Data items
------------------------
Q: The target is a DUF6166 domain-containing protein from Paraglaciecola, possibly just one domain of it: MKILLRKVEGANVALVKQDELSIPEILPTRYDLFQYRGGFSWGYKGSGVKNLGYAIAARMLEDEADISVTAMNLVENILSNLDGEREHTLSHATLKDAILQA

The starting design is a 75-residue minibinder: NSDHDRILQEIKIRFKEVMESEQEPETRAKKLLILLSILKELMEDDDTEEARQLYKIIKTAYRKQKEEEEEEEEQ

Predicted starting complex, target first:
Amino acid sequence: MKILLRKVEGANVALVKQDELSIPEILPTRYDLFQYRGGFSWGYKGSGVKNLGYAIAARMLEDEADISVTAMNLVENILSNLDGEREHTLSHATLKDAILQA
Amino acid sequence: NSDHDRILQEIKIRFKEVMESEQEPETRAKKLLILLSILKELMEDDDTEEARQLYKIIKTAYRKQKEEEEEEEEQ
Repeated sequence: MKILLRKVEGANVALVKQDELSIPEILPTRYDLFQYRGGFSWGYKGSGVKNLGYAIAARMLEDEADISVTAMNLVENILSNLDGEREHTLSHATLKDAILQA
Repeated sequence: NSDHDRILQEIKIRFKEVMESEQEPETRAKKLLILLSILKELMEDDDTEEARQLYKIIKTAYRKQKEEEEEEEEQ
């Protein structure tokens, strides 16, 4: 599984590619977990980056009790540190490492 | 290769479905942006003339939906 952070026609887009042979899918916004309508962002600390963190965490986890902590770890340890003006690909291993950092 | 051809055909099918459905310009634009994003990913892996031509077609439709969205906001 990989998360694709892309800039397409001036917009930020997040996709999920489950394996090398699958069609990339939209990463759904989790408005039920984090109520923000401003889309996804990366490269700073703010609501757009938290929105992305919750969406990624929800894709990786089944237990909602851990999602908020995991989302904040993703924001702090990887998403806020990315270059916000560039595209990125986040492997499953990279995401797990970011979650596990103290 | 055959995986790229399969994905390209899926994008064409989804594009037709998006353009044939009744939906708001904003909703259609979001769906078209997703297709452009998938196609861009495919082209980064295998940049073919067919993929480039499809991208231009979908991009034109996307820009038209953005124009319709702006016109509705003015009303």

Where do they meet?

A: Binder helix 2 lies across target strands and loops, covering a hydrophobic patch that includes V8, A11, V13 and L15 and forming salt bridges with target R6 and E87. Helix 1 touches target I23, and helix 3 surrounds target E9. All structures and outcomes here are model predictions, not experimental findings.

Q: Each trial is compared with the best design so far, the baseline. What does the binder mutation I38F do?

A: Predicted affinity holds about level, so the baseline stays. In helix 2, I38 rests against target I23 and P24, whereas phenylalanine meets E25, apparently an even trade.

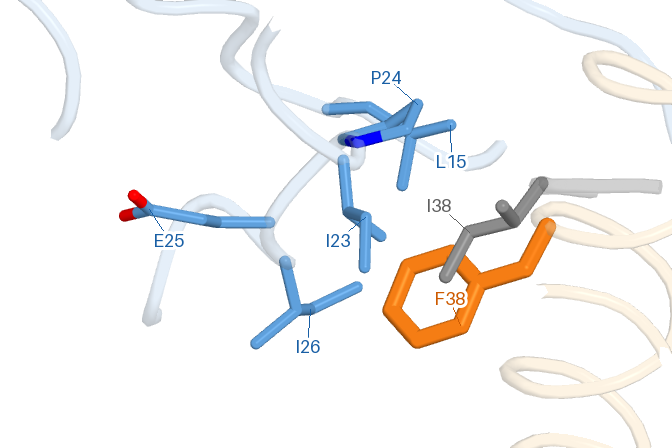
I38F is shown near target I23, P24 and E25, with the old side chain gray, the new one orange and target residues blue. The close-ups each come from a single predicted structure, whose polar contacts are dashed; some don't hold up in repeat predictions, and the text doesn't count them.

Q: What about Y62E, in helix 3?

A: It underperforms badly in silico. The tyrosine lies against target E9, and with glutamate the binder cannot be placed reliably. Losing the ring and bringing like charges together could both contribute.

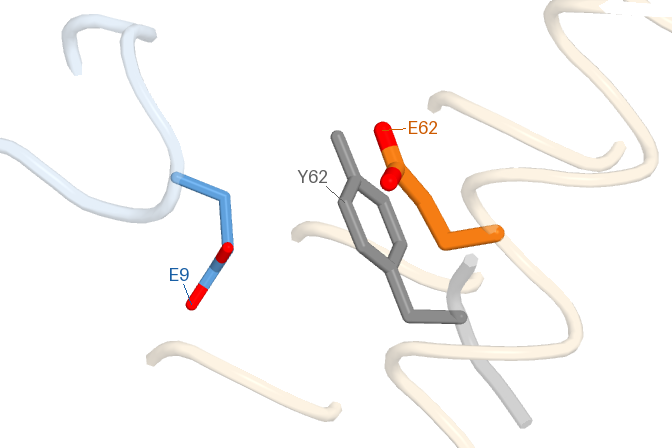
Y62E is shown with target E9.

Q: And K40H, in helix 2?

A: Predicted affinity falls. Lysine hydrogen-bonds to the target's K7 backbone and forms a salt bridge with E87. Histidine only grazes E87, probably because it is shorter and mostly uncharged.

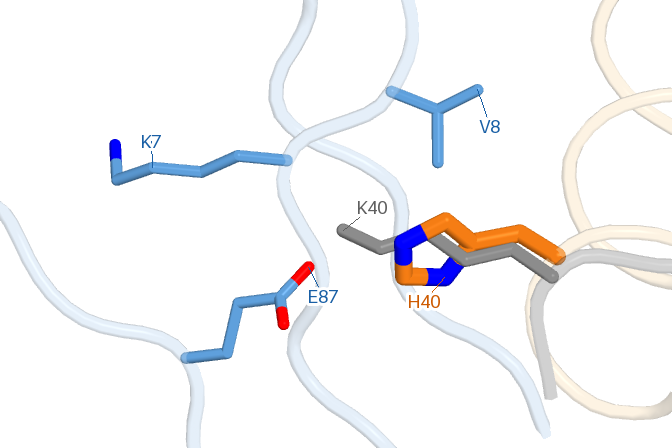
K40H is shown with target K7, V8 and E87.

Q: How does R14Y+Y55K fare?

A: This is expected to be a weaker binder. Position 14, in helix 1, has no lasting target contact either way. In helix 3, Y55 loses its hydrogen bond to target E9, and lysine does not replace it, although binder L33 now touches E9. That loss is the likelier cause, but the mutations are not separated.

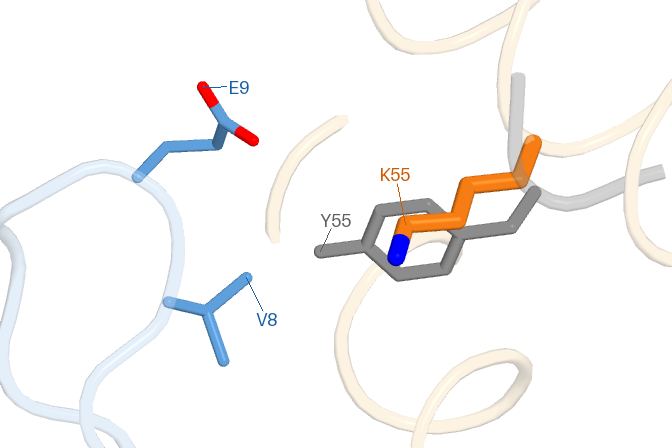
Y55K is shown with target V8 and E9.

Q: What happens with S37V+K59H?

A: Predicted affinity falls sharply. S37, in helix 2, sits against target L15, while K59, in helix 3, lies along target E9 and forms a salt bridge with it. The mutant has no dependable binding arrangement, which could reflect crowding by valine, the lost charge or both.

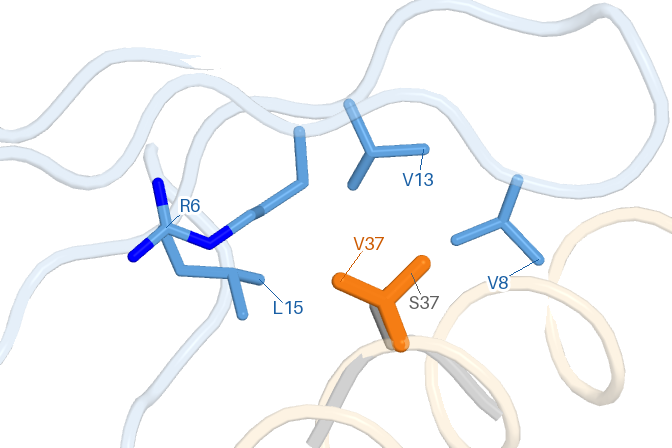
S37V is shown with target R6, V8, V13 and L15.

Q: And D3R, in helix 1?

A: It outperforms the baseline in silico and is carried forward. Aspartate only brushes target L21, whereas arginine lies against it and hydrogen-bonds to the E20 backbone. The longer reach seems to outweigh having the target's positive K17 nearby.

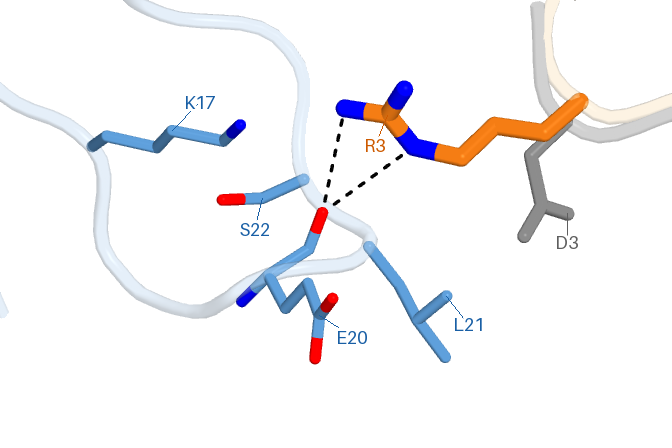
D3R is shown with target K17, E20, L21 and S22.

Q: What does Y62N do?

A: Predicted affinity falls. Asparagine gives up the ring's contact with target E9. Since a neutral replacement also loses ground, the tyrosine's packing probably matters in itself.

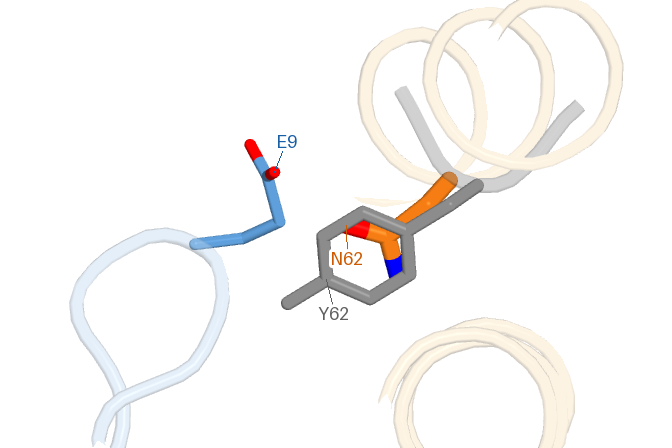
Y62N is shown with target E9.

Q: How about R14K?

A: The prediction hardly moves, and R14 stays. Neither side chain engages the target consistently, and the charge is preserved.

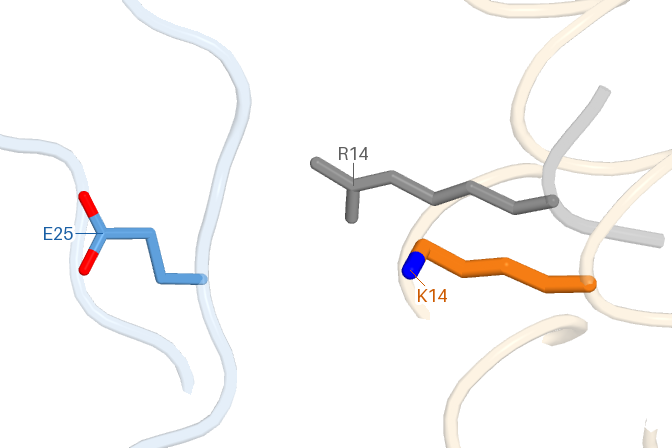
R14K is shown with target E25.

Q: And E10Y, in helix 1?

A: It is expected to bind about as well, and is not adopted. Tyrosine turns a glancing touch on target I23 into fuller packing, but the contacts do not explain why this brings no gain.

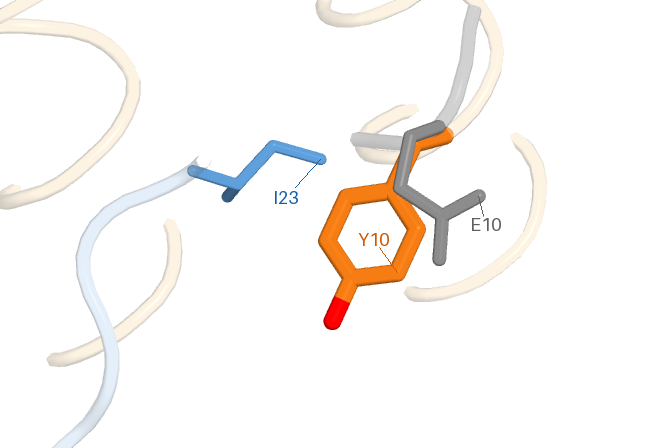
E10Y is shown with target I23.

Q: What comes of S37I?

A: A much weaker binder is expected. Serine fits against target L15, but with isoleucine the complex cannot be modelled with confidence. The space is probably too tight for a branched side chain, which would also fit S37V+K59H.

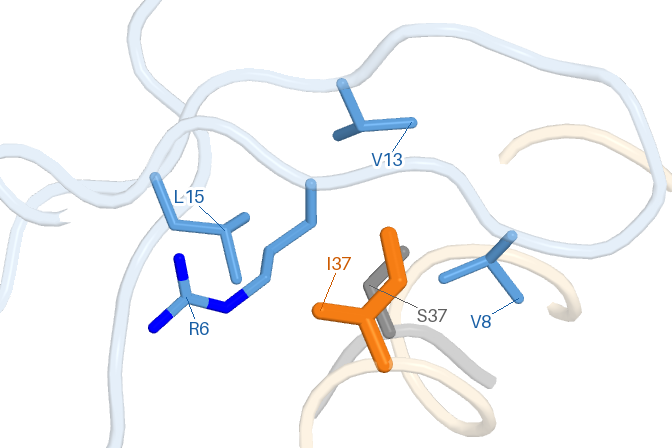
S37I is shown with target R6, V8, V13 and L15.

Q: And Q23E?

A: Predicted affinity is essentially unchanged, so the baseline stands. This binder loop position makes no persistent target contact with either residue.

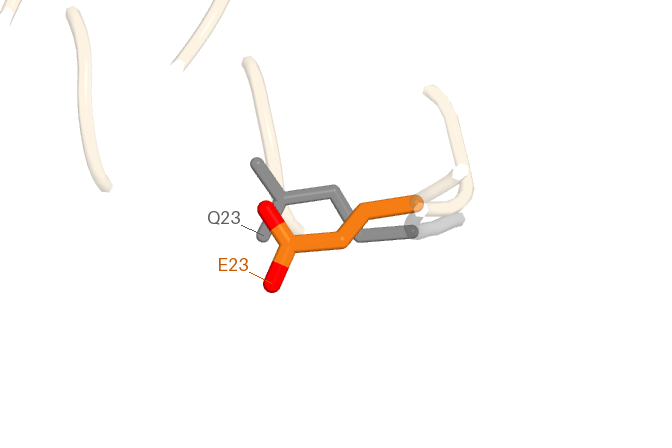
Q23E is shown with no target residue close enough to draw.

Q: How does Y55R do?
------------------------
> **YOUR GOAL**
The records above should be returned exactly, with only their pictures held back.

> **ANSWER SPACE**
Q: The target is a DUF6166 domain-containing protein from Paraglaciecola, possibly just one domain of it: MKILLRKVEGANVALVKQDELSIPEILPTRYDLFQYRGGFSWGYKGSGVKNLGYAIAARMLEDEADISVTAMNLVENILSNLDGEREHTLSHATLKDAILQA

The starting design is a 75-residue minibinder: NSDHDRILQEIKIRFKEVMESEQEPETRAKKLLILLSILKELMEDDDTEEARQLYKIIKTAYRKQKEEEEEEEEQ

Predicted starting complex, target first:
Amino acid sequence: MKILLRKVEGANVALVKQDELSIPEILPTRYDLFQYRGGFSWGYKGSGVKNLGYAIAARMLEDEADISVTAMNLVENILSNLDGEREHTLSHATLKDAILQA
Amino acid sequence: NSDHDRILQEIKIRFKEVMESEQEPETRAKKLLILLSILKELMEDDDTEEARQLYKIIKTAYRKQKEEEEEEEEQ
Repeated sequence: MKILLRKVEGANVALVKQDELSIPEILPTRYDLFQYRGGFSWGYKGSGVKNLGYAIAARMLEDEADISVTAMNLVENILSNLDGEREHTLSHATLKDAILQA
Repeated sequence: NSDHDRILQEIKIRFKEVMESEQEPETRAKKLLILLSILKELMEDDDTEEARQLYKIIKTAYRKQKEEEEEEEEQ
């Protein structure tokens, strides 16, 4: 599984590619977990980056009790540190490492 | 290769479905942006003339939906 952070026609887009042979899918916004309508962002600390963190965490986890902590770890340890003006690909291993950092 | 051809055909099918459905310009634009994003990913892996031509077609439709969205906001 990989998360694709892309800039397409001036917009930020997040996709999920489950394996090398699958069609990339939209990463759904989790408005039920984090109520923000401003889309996804990366490269700073703010609501757009938290929105992305919750969406990624929800894709990786089944237990909602851990999602908020995991989302904040993703924001702090990887998403806020990315270059916000560039595209990125986040492997499953990279995401797990970011979650596990103290 | 055959995986790229399969994905390209899926994008064409989804594009037709998006353009044939009744939906708001904003909703259609979001769906078209997703297709452009998938196609861009495919082209980064295998940049073919067919993929480039499809991208231009979908991009034109996307820009038209953005124009319709702006016109509705003015009303």

Where do they meet?

A: Binder helix 2 lies across target strands and loops, covering a hydrophobic patch that includes V8, A11, V13 and L15 and forming salt bridges with target R6 and E87. Helix 1 touches target I23, and helix 3 surrounds target E9. All structures and outcomes here are model predictions, not experimental findings.

Q: Each trial is compared with the best design so far, the baseline. What does the binder mutation I38F do?

A: Predicted affinity holds about level, so the baseline stays. In helix 2, I38 rests against target I23 and P24, whereas phenylalanine meets E25, apparently an even trade.

I38F is shown near target I23, P24 and E25, with the old side chain gray, the new one orange and target residues blue. The close-ups each come from a single predicted structure, whose polar contacts are dashed; some don't hold up in repeat predictions, and the text doesn't count them.

Q: What about Y62E, in helix 3?

A: It underperforms badly in silico. The tyrosine lies against target E9, and with glutamate the binder cannot be placed reliably. Losing the ring and bringing like charges together could both contribute.

Y62E is shown with target E9.

Q: And K40H, in helix 2?

A: Predicted affinity falls. Lysine hydrogen-bonds to the target's K7 backbone and forms a salt bridge with E87. Histidine only grazes E87, probably because it is shorter and mostly uncharged.

K40H is shown with target K7, V8 and E87.

Q: How does R14Y+Y55K fare?

A: This is expected to be a weaker binder. Position 14, in helix 1, has no lasting target contact either way. In helix 3, Y55 loses its hydrogen bond to target E9, and lysine does not replace it, although binder L33 now touches E9. That loss is the likelier cause, but the mutations are not separated.

Y55K is shown with target V8 and E9.

Q: What happens with S37V+K59H?

A: Predicted affinity falls sharply. S37, in helix 2, sits against target L15, while K59, in helix 3, lies along target E9 and forms a salt bridge with it. The mutant has no dependable binding arrangement, which could reflect crowding by valine, the lost charge or both.

S37V is shown with target R6, V8, V13 and L15.

Q: And D3R, in helix 1?

A: It outperforms the baseline in silico and is carried forward. Aspartate only brushes target L21, whereas arginine lies against it and hydrogen-bonds to the E20 backbone. The longer reach seems to outweigh having the target's positive K17 nearby.

D3R is shown with target K17, E20, L21 and S22.

Q: What does Y62N do?

A: Predicted affinity falls. Asparagine gives up the ring's contact with target E9. Since a neutral replacement also loses ground, the tyrosine's packing probably matters in itself.

Y62N is shown with target E9.

Q: How about R14K?

A: The prediction hardly moves, and R14 stays. Neither side chain engages the target consistently, and the charge is preserved.

R14K is shown with target E25.

Q: And E10Y, in helix 1?

A: It is expected to bind about as well, and is not adopted. Tyrosine turns a glancing touch on target I23 into fuller packing, but the contacts do not explain why this brings no gain.

E10Y is shown with target I23.

Q: What comes of S37I?

A: A much weaker binder is expected. Serine fits against target L15, but with isoleucine the complex cannot be modelled with confidence. The space is probably too tight for a branched side chain, which would also fit S37V+K59H.

S37I is shown with target R6, V8, V13 and L15.

Q: And Q23E?

A: Predicted affinity is essentially unchanged, so the baseline stands. This binder loop position makes no persistent target contact with either residue.

Q23E is shown with no target residue close enough to draw.

Q: How does Y55R do?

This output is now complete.